> Aim of the task: All entries must be given again exactly as written.

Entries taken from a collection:
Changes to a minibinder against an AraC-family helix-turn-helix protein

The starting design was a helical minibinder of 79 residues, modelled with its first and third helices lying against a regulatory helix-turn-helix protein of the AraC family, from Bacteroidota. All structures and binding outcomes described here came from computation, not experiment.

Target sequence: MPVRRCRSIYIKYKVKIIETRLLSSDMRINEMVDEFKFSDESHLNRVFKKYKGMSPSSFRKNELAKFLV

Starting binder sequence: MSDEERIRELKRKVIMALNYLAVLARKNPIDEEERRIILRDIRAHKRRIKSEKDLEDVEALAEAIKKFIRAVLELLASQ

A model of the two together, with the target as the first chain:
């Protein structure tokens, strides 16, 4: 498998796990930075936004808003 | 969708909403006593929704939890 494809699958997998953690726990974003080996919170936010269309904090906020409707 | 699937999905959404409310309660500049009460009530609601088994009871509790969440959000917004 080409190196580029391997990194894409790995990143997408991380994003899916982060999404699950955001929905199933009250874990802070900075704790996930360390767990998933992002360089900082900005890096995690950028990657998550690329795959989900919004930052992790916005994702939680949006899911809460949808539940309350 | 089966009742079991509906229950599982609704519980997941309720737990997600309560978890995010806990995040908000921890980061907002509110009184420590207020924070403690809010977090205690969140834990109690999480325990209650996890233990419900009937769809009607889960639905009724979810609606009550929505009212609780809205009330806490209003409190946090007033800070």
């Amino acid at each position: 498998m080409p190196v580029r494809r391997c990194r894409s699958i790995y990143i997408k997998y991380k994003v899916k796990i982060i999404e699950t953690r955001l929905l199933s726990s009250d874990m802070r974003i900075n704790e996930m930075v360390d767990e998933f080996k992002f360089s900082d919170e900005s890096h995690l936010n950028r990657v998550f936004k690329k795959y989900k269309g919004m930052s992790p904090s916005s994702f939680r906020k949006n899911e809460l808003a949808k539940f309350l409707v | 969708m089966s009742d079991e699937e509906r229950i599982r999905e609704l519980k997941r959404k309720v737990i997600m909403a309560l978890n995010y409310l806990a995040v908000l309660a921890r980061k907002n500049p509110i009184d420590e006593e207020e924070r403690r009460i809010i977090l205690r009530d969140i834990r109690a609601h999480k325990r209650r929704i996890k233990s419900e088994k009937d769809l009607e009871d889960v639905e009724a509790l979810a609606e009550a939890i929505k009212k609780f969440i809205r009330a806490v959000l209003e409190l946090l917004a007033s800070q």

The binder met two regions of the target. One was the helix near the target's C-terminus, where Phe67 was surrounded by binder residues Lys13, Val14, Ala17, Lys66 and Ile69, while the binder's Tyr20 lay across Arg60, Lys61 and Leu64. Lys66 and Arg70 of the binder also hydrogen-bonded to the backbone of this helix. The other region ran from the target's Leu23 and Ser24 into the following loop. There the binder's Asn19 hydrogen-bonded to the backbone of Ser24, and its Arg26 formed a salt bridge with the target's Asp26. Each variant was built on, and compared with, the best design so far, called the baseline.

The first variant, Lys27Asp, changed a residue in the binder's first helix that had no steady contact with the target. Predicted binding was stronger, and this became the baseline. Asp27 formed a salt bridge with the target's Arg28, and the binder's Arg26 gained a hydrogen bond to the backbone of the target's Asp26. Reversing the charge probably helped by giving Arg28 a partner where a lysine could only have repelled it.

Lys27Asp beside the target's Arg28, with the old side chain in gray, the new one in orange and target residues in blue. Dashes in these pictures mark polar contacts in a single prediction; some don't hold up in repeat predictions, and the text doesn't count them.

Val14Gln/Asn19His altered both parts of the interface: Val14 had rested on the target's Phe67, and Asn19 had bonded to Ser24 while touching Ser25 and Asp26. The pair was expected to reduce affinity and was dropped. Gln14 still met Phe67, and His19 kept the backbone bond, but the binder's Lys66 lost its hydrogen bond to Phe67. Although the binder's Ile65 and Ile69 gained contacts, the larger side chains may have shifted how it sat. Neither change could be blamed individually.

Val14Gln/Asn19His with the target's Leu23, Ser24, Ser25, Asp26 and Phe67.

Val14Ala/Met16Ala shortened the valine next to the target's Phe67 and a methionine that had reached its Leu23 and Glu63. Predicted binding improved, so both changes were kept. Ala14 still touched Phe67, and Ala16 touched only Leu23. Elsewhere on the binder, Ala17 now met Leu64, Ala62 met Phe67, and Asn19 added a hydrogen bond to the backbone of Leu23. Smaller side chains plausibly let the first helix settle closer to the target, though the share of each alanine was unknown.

> Exercise answer:
Changes to a minibinder against an AraC-family helix-turn-helix protein

The starting design was a helical minibinder of 79 residues, modelled with its first and third helices lying against a regulatory helix-turn-helix protein of the AraC family, from Bacteroidota. All structures and binding outcomes described here came from computation, not experiment.

Target sequence: MPVRRCRSIYIKYKVKIIETRLLSSDMRINEMVDEFKFSDESHLNRVFKKYKGMSPSSFRKNELAKFLV

Starting binder sequence: MSDEERIRELKRKVIMALNYLAVLARKNPIDEEERRIILRDIRAHKRRIKSEKDLEDVEALAEAIKKFIRAVLELLASQ

A model of the two together, with the target as the first chain:
């Protein structure tokens, strides 16, 4: 498998796990930075936004808003 | 969708909403006593929704939890 494809699958997998953690726990974003080996919170936010269309904090906020409707 | 699937999905959404409310309660500049009460009530609601088994009871509790969440959000917004 080409190196580029391997990194894409790995990143997408991380994003899916982060999404699950955001929905199933009250874990802070900075704790996930360390767990998933992002360089900082900005890096995690950028990657998550690329795959989900919004930052992790916005994702939680949006899911809460949808539940309350 | 089966009742079991509906229950599982609704519980997941309720737990997600309560978890995010806990995040908000921890980061907002509110009184420590207020924070403690809010977090205690969140834990109690999480325990209650996890233990419900009937769809009607889960639905009724979810609606009550929505009212609780809205009330806490209003409190946090007033800070």
């Amino acid at each position: 498998m080409p190196v580029r494809r391997c990194r894409s699958i790995y990143i997408k997998y991380k994003v899916k796990i982060i999404e699950t953690r955001l929905l199933s726990s009250d874990m802070r974003i900075n704790e996930m930075v360390d767990e998933f080996k992002f360089s900082d919170e900005s890096h995690l936010n950028r990657v998550f936004k690329k795959y989900k269309g919004m930052s992790p904090s916005s994702f939680r906020k949006n899911e809460l808003a949808k539940f309350l409707v | 969708m089966s009742d079991e699937e509906r229950i599982r999905e609704l519980k997941r959404k309720v737990i997600m909403a309560l978890n995010y409310l806990a995040v908000l309660a921890r980061k907002n500049p509110i009184d420590e006593e207020e924070r403690r009460i809010i977090l205690r009530d969140i834990r109690a609601h999480k325990r209650r929704i996890k233990s419900e088994k009937d769809l009607e009871d889960v639905e009724a509790l979810a609606e009550a939890i929505k009212k609780f969440i809205r009330a806490v959000l209003e409190l946090l917004a007033s800070q």

The binder met two regions of the target. One was the helix near the target's C-terminus, where Phe67 was surrounded by binder residues Lys13, Val14, Ala17, Lys66 and Ile69, while the binder's Tyr20 lay across Arg60, Lys61 and Leu64. Lys66 and Arg70 of the binder also hydrogen-bonded to the backbone of this helix. The other region ran from the target's Leu23 and Ser24 into the following loop. There the binder's Asn19 hydrogen-bonded to the backbone of Ser24, and its Arg26 formed a salt bridge with the target's Asp26. Each variant was built on, and compared with, the best design so far, called the baseline.

The first variant, Lys27Asp, changed a residue in the binder's first helix that had no steady contact with the target. Predicted binding was stronger, and this became the baseline. Asp27 formed a salt bridge with the target's Arg28, and the binder's Arg26 gained a hydrogen bond to the backbone of the target's Asp26. Reversing the charge probably helped by giving Arg28 a partner where a lysine could only have repelled it.

Lys27Asp beside the target's Arg28, with the old side chain in gray, the new one in orange and target residues in blue. Dashes in these pictures mark polar contacts in a single prediction; some don't hold up in repeat predictions, and the text doesn't count them.

Val14Gln/Asn19His altered both parts of the interface: Val14 had rested on the target's Phe67, and Asn19 had bonded to Ser24 while touching Ser25 and Asp26. The pair was expected to reduce affinity and was dropped. Gln14 still met Phe67, and His19 kept the backbone bond, but the binder's Lys66 lost its hydrogen bond to Phe67. Although the binder's Ile65 and Ile69 gained contacts, the larger side chains may have shifted how it sat. Neither change could be blamed individually.

Val14Gln/Asn19His with the target's Leu23, Ser24, Ser25, Asp26 and Phe67.

Val14Ala/Met16Ala shortened the valine next to the target's Phe67 and a methionine that had reached its Leu23 and Glu63. Predicted binding improved, so both changes were kept. Ala14 still touched Phe67, and Ala16 touched only Leu23. Elsewhere on the binder, Ala17 now met Leu64, Ala62 met Phe67, and Asn19 added a hydrogen bond to the backbone of Leu23. Smaller side chains plausibly let the first helix settle closer to the target, though the share of each alanine was unknown.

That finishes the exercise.